The first shot in this is beautiful, and I got to wake my wife up by saying "Slug bug" and slugging her. I had no choice because rules are rules. The fog is impossible, rolling in as quickly as the plot develops. The final shot, fittingly another of those extended shots where the camera zooms out on a character and a dog for the amount of time that it needs to, is almost beautiful enough to stop your heart. Everything in between? Well, all that is stunningly beautiful, too, from a mother prayer ending in an eruption of birds, to a floating feather, to a glimpse of an angel, to an opening door revealing a Eugenia smiling in slow motion, to a crazy man's rain-filled home, to a boob, to a landscape constructed in a room that bleeds into the landscape seen through the open window, to a fog-drenched spa with a quartet of gossipers, to awe-inspiring architecture, to an insane man devouring bread in front of a mirror, to a shocking scene of self-immolation that is apparently mocked by a doppelganger. Tarkovsky paints like a poet and makes movie scenes like a God. This surprises you with just how beautiful a shot from a movie can be, and then it surprises you again by showing you something even better.

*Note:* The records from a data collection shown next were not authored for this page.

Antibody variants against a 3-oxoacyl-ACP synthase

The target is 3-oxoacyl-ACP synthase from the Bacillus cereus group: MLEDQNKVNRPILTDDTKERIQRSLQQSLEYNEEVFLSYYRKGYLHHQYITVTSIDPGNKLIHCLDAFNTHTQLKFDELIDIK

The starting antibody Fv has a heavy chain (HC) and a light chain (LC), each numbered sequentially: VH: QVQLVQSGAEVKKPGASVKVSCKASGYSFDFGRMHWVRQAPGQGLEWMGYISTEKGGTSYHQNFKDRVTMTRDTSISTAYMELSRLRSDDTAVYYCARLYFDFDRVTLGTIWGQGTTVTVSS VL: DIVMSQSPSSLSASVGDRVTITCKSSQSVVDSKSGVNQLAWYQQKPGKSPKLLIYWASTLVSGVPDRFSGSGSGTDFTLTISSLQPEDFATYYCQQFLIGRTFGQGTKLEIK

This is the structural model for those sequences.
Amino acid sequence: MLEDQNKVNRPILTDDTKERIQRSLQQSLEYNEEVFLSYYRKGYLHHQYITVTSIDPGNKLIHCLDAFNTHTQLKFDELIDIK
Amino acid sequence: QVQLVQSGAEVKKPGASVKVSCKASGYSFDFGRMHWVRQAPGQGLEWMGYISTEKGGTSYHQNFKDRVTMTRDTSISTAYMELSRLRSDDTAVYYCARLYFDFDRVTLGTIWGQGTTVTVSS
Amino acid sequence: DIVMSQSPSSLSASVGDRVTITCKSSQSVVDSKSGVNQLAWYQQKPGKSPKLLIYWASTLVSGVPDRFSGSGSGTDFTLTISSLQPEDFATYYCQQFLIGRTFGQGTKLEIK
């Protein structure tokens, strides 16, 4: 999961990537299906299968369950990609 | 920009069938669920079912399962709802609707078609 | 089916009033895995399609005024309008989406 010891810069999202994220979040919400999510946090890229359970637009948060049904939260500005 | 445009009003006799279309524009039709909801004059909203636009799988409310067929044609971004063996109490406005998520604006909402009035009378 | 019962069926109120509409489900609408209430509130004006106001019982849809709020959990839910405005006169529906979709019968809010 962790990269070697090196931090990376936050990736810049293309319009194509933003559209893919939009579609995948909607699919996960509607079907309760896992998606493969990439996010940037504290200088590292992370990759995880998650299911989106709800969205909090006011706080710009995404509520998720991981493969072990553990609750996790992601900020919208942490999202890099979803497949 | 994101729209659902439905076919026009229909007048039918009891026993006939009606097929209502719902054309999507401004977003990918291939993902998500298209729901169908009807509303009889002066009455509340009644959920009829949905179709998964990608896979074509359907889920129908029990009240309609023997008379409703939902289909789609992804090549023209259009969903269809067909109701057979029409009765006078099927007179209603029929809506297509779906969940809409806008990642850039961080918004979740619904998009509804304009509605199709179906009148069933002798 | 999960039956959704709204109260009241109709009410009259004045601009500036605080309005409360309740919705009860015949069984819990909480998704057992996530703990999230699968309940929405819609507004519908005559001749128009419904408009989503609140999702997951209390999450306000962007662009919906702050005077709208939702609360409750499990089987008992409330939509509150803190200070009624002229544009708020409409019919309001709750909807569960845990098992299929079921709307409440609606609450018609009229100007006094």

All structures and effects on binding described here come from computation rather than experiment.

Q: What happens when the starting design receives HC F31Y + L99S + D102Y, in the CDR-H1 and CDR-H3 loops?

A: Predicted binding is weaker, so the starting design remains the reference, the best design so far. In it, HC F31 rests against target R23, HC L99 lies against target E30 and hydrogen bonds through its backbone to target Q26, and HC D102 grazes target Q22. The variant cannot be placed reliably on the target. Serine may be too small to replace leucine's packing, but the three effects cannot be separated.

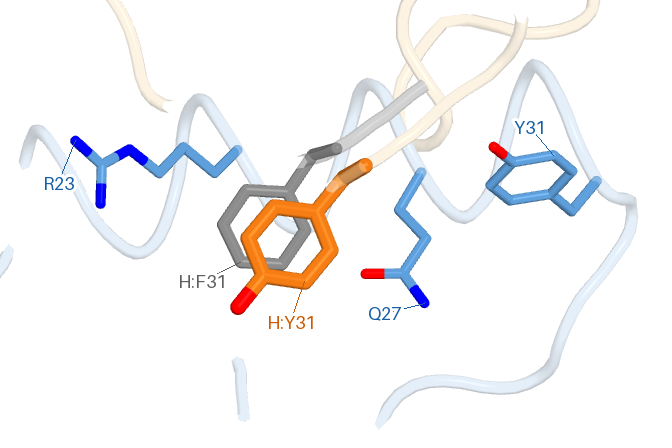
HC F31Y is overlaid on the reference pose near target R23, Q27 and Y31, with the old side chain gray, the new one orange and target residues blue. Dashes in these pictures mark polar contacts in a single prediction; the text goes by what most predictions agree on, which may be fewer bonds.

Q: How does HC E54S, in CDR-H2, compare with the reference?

Nostalghia is as impenetrable (at least to this slightly-dumb viewer) as it is beautiful. Perhaps the title gives away that this is intensely personal, but Tarkovsky's got that gift of taking all these memories--real or cinematically manufactured, and making them the memories of his audience. The mystery is thick, but the emotions are acutely felt. It's a movie you carry in your soul.

A special call-out to Domiziana Giordano's left breast.